Like today’s retail laborers who have to greet every potential customer with a smile, many humans in tomorrow’s economy will do the unrewarding tasks that are too expensive for robots to replace. We’re automating so many parts of our society that, to be employable, the majority of the workforce needs to be trained to be engaged with automated systems.
All of this begs one important question: who benefits, and who loses, from a technologically mediated world?
Education has long been held up as the solution to economic disparity (though some reports suggest that education doesn’t remedy inequity). While the rhetoric around personalized learning emphasizes the potential for addressing inequity, Tyre suggests that good teachers are key for personalized learning to work.
Not only are privileged students more likely to have great teachers, they are also more likely to have teachers who have been trained to use technology — and how to integrate it into the classroom’s pedagogy. If these technologies do indeed “enhance the teacher’s effect,” this does not bode well for low-status students, who are far less likely to have great teachers.
Technology also costs money. Increasingly, low-income schools are pouring large sums of money into new technologies in the hopes that those tools can fix the various problems that low-status students face. As a result, there’s less money for good teachers and other resources that schools need.
I wish I had a solution to our education woes, but I’ve been stumped time and again, mostly by the politics surrounding any possible intervention. Historically, education was the province of local schools making local decisions. Over the last 30 years, the federal government and corporations alike have worked to centralize education.

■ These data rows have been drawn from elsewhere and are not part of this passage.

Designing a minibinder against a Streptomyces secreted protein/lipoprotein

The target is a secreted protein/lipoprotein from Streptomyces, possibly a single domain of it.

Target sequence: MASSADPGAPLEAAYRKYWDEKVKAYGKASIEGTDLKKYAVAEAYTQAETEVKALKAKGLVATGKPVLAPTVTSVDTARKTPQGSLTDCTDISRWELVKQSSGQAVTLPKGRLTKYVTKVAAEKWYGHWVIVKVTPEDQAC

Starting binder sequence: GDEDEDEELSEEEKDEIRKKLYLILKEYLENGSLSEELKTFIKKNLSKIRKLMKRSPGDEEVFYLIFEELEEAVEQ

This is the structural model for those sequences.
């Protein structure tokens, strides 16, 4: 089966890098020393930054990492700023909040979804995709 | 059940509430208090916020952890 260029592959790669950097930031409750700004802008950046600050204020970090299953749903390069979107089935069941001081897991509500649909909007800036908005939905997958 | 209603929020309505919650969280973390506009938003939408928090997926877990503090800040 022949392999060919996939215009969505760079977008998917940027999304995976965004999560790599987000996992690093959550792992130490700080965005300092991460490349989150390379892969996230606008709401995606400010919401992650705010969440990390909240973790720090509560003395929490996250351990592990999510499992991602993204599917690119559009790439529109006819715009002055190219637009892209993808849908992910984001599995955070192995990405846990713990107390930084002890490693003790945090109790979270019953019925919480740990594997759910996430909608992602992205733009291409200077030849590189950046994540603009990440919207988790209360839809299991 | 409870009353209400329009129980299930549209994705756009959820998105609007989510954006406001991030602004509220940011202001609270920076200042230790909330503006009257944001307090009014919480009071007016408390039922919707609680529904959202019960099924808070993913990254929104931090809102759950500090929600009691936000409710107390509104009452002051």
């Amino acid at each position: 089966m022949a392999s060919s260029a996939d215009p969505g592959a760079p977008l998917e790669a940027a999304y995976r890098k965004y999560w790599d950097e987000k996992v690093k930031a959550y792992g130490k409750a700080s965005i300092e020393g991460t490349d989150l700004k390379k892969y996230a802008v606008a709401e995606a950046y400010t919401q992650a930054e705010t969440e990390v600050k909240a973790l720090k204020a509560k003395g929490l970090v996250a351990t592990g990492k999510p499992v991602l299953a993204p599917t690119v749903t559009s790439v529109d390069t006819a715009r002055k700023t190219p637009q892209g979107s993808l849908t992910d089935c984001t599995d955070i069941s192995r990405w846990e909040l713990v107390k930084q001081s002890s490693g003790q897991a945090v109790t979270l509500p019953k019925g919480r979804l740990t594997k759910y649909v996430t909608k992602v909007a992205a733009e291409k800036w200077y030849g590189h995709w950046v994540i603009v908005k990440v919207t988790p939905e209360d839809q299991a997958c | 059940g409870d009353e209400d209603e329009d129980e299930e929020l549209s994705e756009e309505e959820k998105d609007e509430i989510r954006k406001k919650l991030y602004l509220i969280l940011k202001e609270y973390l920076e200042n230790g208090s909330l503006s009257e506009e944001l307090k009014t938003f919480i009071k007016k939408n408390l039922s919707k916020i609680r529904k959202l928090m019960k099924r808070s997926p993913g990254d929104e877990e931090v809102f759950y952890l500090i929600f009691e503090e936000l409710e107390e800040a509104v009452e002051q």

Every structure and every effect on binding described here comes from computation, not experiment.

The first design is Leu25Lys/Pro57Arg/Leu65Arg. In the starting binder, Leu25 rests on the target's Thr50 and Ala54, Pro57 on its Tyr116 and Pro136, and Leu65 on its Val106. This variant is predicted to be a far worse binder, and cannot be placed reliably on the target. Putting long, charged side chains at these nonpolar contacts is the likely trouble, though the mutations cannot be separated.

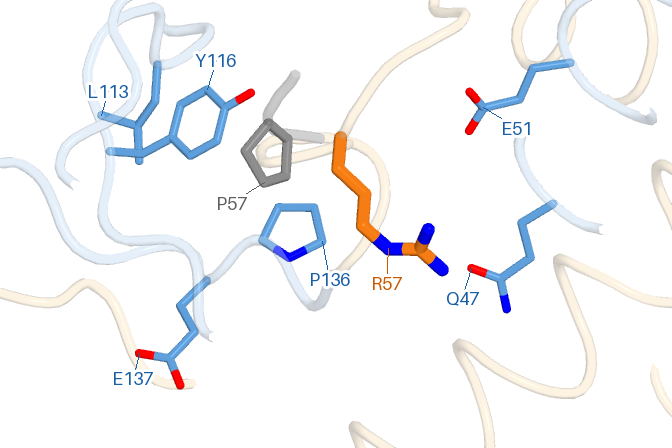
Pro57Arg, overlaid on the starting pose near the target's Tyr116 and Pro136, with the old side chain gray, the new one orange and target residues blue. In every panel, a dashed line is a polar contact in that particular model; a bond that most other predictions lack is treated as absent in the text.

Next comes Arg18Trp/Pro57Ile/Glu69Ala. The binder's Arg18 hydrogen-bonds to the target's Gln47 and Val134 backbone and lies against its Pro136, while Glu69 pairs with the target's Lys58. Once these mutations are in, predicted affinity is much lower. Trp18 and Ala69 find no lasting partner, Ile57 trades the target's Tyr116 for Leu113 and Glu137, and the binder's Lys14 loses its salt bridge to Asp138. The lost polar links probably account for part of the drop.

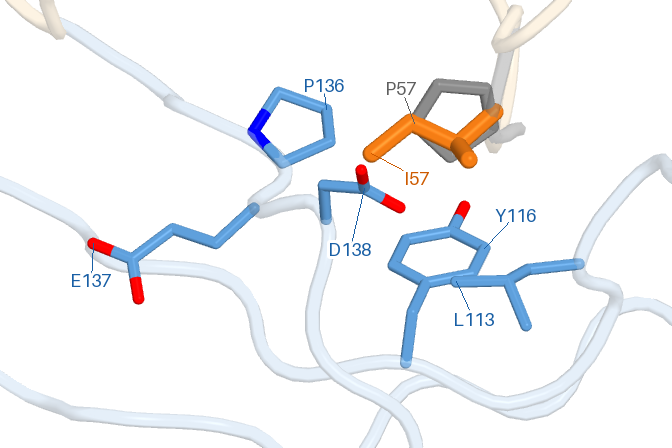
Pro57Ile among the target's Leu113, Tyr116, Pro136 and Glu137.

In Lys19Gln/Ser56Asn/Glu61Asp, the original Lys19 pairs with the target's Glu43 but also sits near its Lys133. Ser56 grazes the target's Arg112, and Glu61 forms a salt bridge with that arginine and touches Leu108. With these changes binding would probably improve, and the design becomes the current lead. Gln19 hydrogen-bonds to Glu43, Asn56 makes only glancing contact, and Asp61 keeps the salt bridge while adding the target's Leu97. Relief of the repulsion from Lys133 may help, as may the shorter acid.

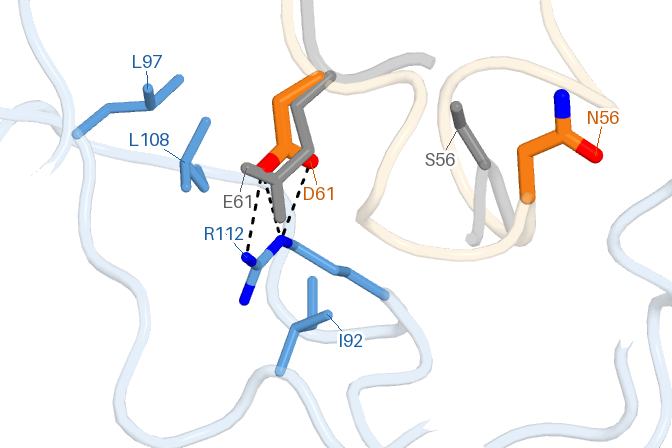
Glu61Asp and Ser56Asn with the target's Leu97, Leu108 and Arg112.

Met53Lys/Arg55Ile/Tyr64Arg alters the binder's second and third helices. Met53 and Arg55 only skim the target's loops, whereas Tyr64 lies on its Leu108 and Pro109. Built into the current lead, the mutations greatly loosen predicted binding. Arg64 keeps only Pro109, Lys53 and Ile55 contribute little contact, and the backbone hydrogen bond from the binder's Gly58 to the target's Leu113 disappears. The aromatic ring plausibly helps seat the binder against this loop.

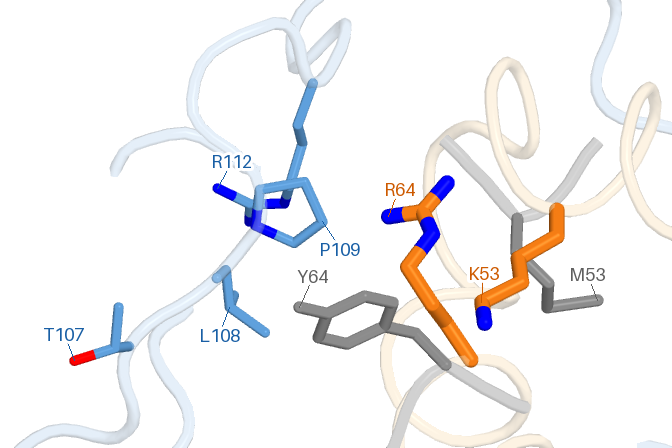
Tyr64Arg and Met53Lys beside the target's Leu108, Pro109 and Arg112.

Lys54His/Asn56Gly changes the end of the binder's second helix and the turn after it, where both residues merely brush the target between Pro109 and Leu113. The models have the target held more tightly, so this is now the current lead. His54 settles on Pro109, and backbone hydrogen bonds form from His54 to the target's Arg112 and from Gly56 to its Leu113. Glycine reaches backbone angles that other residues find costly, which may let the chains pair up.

From textbooks to grading systems, large companies have standardized educational offerings, while making schools beholden to their design logic. This is how Texas values get baked into Minnesota classrooms. Simultaneously, over legitimate concern about the variation in students’ experiences, federal efforts have attempted to implement learning standards. They use funding as the stick for conformity, even as local politics and limited on-the-ground resources get in the way.
Personalized learning has the potential to introduce an entirely new factor into the education landscape: network effects. Even as ranking systems have compared schools to one another, we’ve never really had a system where one students’ learning opportunities truly depend on another’s. And yet, that’s core to how personalized learning works. These systems don’t evolve based on the individual, but based on what’s learned about students writ large.
Personalized learning is, somewhat ironically, far more socialist than it may first appear. You can’t “personalize” technology without building models that are deeply dependent on others. In other words, it is all about creating networks of people in a hyper-individualized world. It’s a strange hybrid of neoliberal and socialist ideologies.
An instructor works with a student in the learning center at the Carpe Diem school in Indianapolis.
Just as recommendation systems result in differentiated experiences online, creating dynamics where one person’s view of the internet radically differs from another’s, so too will personalized learning platforms.
More than anything, what personalized learning brings to the table for me is the stark reality that our society must start grappling with the ways we are both interconnected and differentiated. We are individuals and we are part of networks.
In the realm of education, we cannot and should not separate these two. By recognizing our interconnected nature, we might begin to fulfill the promises that technology can offer our students.